(Saved entries)
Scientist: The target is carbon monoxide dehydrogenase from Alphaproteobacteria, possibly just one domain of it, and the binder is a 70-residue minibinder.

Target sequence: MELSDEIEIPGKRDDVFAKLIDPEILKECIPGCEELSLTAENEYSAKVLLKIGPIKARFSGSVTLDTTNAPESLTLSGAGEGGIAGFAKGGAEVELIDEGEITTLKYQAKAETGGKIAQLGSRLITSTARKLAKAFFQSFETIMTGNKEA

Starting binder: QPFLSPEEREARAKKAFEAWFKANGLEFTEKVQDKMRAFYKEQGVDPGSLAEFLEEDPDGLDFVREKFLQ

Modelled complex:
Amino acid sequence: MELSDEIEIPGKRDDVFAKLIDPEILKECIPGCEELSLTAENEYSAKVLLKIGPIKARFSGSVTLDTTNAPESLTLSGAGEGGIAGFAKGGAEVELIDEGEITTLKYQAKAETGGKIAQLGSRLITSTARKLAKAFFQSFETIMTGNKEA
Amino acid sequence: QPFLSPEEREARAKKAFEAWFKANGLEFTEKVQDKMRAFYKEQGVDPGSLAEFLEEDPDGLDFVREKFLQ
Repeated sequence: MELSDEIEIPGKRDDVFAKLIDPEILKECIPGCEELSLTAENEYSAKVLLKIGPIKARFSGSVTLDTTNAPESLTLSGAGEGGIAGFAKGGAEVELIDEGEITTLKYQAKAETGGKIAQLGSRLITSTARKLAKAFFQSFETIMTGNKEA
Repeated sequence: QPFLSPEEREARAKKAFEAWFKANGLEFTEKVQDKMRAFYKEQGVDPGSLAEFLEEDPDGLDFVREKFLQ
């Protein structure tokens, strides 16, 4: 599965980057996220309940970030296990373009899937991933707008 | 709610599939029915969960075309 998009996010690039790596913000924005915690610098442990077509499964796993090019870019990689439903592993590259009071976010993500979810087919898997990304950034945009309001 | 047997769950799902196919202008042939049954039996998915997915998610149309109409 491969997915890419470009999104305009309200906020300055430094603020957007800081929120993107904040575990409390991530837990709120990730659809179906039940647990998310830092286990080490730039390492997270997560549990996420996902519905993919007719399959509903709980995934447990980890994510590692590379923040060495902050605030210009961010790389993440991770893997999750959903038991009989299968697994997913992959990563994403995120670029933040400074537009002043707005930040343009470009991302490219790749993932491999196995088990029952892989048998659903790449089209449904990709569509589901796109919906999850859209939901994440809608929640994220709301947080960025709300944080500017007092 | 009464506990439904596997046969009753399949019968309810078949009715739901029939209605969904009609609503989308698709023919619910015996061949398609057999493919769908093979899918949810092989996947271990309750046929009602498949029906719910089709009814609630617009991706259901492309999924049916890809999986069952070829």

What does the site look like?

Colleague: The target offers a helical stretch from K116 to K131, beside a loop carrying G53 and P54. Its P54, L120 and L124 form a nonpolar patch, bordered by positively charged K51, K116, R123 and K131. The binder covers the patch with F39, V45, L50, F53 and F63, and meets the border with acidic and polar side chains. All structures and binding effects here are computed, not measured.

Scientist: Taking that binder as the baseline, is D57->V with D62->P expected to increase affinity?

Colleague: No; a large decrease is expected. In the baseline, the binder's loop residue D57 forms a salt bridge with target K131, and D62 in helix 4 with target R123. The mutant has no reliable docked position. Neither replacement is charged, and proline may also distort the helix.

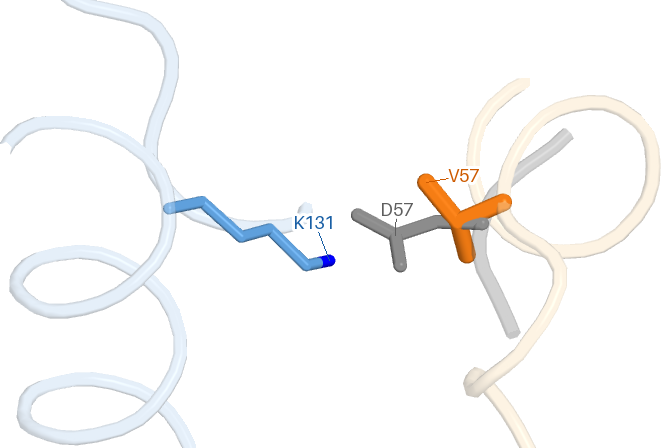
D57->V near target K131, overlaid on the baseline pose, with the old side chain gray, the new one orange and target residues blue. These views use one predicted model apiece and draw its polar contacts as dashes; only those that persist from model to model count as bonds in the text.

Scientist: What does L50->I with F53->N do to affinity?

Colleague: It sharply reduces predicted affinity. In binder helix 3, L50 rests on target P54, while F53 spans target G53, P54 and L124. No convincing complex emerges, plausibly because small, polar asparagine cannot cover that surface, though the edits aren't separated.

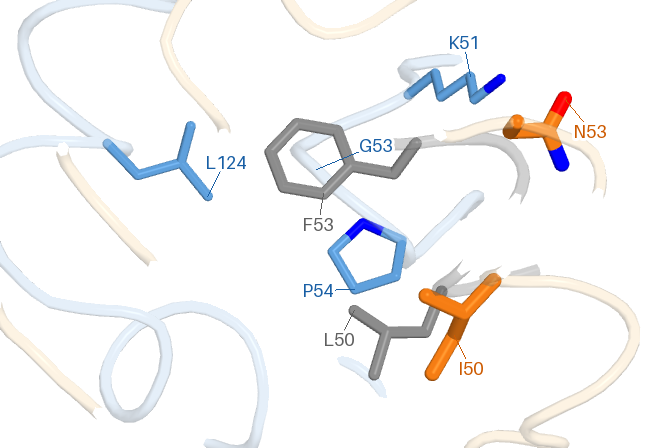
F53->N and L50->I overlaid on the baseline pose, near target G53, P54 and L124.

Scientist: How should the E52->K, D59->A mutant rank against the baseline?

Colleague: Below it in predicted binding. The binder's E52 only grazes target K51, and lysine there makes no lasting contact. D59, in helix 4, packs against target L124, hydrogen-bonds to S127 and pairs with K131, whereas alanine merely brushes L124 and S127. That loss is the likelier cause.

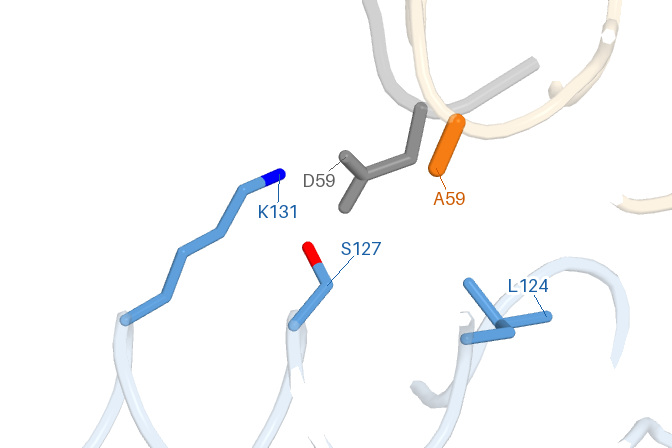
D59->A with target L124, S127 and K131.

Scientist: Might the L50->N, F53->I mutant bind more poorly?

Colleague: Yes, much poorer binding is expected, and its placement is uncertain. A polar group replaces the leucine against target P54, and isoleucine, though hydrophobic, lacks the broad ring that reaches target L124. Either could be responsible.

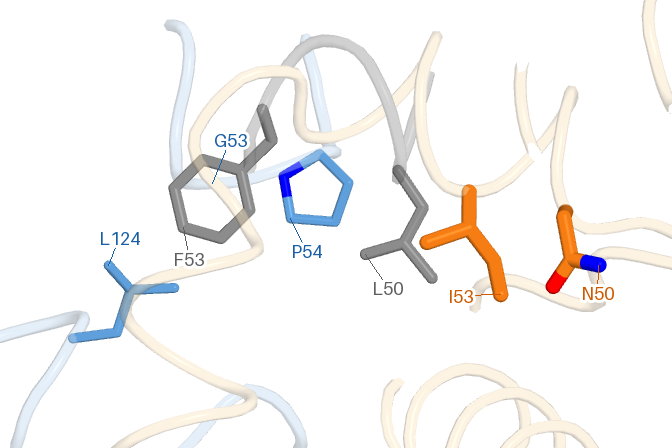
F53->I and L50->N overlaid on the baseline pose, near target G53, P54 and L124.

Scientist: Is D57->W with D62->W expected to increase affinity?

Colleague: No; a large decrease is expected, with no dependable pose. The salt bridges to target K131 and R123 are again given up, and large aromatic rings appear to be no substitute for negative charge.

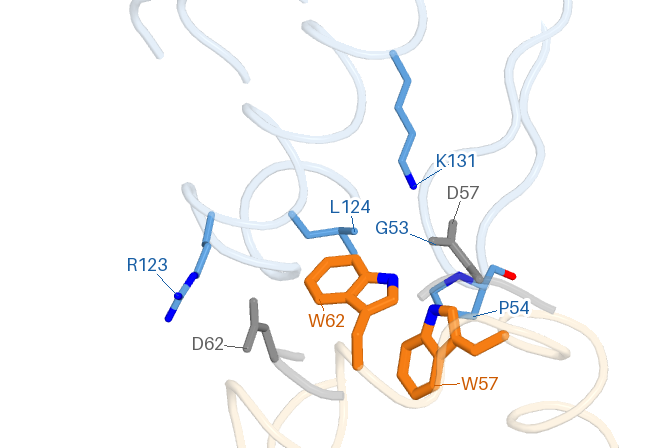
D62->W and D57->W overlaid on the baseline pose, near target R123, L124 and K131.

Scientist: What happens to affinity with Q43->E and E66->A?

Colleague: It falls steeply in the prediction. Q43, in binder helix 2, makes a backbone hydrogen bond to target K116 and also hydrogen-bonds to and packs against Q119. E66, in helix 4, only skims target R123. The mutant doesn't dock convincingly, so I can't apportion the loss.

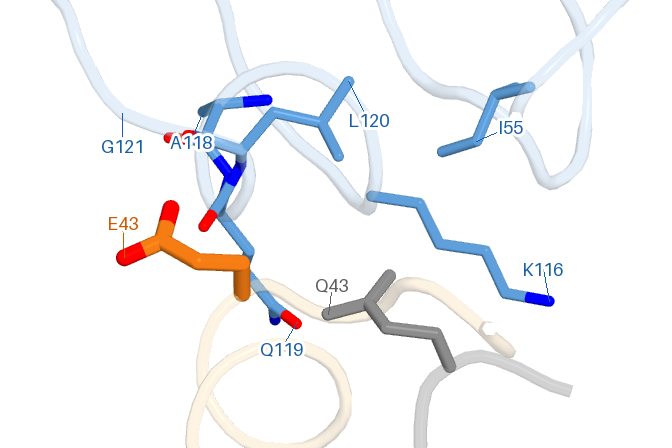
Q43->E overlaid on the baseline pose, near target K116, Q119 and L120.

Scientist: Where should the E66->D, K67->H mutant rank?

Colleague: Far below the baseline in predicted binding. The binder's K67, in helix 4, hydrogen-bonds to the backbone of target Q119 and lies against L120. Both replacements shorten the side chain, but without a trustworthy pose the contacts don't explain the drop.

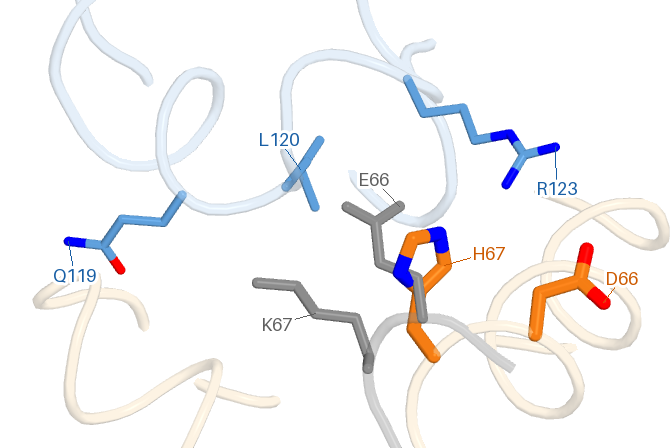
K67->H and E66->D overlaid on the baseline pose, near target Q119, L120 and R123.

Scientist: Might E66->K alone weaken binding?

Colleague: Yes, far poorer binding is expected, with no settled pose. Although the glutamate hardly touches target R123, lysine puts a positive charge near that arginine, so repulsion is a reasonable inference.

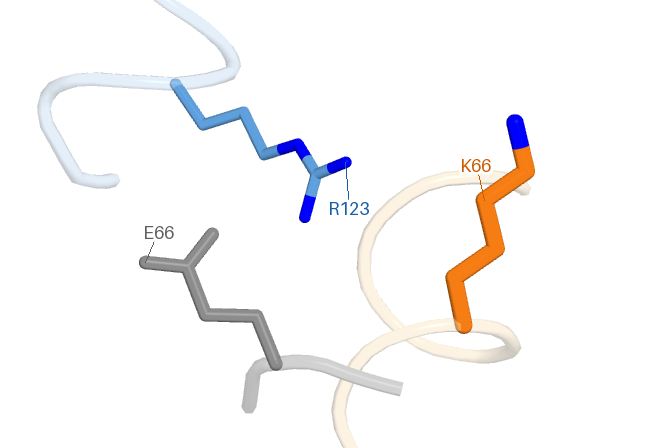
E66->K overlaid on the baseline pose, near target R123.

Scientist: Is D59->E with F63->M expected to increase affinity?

==

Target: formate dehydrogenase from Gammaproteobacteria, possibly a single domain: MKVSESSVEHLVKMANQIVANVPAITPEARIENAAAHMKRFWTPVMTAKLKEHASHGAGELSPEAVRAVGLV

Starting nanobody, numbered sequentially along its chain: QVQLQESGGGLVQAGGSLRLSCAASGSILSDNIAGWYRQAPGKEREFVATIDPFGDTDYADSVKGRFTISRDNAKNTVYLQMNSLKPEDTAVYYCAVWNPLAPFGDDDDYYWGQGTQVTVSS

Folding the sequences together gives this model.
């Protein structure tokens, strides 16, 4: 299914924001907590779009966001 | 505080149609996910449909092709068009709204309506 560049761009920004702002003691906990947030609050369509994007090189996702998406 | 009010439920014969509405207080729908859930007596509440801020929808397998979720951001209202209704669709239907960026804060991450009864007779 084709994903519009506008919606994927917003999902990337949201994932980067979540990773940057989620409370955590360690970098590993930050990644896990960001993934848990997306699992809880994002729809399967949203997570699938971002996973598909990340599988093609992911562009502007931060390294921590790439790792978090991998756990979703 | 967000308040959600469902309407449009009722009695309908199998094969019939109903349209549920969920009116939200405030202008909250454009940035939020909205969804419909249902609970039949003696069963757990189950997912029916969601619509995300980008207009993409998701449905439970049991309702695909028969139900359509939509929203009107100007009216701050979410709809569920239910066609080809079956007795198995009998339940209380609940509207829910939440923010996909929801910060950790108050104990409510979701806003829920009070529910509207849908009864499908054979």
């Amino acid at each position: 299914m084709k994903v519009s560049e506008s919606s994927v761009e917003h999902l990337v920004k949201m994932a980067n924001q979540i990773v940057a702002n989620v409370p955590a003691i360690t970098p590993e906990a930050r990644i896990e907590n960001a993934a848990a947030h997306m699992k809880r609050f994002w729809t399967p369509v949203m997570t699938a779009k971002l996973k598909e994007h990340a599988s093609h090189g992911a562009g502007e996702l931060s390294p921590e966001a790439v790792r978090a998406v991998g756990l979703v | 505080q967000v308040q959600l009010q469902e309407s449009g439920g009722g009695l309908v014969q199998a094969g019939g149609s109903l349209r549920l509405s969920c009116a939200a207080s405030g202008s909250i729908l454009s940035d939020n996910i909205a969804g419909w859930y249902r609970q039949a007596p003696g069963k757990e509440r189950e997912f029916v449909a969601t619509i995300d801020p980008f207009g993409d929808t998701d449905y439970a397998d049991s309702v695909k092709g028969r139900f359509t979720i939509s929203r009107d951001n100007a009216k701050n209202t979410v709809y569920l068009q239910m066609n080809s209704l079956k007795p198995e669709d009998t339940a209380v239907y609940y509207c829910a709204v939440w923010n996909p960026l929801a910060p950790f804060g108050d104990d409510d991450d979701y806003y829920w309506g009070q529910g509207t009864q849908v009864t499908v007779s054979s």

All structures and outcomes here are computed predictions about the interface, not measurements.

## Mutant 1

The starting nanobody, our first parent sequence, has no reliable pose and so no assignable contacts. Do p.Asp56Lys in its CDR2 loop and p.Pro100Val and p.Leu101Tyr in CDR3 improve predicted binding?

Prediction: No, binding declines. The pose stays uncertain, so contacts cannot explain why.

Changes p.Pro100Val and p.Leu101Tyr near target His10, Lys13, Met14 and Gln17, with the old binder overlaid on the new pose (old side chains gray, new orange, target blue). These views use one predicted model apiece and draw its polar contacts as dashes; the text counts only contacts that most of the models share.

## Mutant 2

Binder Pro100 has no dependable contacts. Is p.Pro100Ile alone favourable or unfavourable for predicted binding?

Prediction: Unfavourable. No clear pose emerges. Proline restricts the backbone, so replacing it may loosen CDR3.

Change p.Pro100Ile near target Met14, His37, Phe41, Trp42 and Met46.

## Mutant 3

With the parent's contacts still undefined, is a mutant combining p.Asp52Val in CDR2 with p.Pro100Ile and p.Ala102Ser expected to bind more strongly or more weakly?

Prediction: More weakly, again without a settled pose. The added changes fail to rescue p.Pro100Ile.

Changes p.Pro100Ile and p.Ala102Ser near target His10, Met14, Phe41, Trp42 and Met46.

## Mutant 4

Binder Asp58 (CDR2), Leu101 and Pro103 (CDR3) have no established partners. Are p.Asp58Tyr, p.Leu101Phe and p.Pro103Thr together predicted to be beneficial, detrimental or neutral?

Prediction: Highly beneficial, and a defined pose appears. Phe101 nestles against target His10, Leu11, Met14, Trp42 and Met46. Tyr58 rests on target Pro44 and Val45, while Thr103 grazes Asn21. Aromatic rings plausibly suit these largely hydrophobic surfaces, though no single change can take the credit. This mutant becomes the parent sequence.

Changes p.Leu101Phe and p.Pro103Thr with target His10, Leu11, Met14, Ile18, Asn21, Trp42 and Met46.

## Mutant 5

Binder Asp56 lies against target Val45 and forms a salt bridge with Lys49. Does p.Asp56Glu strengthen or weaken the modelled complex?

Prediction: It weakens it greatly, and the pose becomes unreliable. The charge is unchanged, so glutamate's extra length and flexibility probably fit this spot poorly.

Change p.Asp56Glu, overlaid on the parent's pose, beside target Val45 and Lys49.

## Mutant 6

...

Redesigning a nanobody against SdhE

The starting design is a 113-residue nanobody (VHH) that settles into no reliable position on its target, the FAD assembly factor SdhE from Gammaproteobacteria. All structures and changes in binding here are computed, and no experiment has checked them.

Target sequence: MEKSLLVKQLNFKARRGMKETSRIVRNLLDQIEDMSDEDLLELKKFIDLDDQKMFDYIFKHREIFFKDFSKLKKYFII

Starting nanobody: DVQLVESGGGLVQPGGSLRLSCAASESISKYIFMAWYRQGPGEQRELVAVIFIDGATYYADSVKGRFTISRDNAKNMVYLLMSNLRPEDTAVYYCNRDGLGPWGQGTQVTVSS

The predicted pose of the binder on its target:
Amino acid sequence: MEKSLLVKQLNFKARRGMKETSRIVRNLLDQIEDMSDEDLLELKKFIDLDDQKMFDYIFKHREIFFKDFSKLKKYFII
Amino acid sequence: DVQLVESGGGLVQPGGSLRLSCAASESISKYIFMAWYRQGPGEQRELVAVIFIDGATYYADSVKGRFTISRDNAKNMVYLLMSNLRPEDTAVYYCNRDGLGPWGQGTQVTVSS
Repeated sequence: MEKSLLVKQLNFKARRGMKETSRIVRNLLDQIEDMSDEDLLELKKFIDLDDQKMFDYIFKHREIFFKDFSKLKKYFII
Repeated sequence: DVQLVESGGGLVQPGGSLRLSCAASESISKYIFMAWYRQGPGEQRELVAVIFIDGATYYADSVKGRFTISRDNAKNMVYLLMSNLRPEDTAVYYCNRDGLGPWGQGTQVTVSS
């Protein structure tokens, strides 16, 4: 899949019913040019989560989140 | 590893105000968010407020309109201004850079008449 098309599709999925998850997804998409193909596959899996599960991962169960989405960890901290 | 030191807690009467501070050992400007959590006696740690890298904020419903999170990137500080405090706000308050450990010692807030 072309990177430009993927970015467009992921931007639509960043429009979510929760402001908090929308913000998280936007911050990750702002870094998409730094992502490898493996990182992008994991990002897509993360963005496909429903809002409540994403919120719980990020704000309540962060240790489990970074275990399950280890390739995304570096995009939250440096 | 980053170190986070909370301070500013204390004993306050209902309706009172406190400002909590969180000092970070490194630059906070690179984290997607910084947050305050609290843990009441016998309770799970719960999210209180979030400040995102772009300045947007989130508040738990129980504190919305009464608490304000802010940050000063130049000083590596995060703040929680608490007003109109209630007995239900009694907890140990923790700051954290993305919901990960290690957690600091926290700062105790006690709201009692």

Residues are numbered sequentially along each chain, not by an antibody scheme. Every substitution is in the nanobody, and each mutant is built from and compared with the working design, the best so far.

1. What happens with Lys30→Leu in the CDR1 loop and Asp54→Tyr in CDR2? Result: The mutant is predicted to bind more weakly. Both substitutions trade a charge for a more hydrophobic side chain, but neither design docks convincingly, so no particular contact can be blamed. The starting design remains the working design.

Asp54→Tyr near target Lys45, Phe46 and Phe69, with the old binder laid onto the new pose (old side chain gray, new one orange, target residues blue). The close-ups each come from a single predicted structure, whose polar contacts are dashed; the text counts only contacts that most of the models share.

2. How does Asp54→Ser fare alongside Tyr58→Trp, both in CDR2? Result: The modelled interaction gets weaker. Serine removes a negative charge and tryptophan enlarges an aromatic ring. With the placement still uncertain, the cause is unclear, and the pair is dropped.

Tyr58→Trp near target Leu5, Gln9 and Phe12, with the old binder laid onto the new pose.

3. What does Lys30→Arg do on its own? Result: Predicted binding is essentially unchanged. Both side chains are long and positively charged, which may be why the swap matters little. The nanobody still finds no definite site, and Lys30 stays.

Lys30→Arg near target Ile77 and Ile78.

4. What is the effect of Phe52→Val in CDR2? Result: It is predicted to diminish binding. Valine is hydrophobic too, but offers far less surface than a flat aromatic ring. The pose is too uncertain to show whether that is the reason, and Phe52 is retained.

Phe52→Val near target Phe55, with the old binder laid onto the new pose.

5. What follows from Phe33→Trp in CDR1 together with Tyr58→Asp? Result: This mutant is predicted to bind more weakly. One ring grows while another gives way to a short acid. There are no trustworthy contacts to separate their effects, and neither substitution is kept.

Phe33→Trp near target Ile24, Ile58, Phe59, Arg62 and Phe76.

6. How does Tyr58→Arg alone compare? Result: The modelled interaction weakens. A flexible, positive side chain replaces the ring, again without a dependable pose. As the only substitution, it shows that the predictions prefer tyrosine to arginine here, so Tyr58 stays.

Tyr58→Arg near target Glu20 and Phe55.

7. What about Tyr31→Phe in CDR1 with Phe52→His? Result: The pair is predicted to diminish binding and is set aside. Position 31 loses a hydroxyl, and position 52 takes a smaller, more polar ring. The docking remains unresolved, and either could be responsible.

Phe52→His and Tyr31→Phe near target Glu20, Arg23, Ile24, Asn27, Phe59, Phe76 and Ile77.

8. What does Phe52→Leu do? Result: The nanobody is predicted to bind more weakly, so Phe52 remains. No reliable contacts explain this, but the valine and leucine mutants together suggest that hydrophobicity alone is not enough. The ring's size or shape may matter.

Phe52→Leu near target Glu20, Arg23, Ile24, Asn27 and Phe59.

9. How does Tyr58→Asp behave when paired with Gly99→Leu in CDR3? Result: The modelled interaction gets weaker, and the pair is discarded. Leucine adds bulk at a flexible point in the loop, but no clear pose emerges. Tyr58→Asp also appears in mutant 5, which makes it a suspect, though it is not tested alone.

* Task description *
Copy each line above where the string "rank" occurs.

* Your response *
Scientist: How should the E52->K, D59->A mutant rank against the baseline?
Scientist: Where should the E66->D, K67->H mutant rank?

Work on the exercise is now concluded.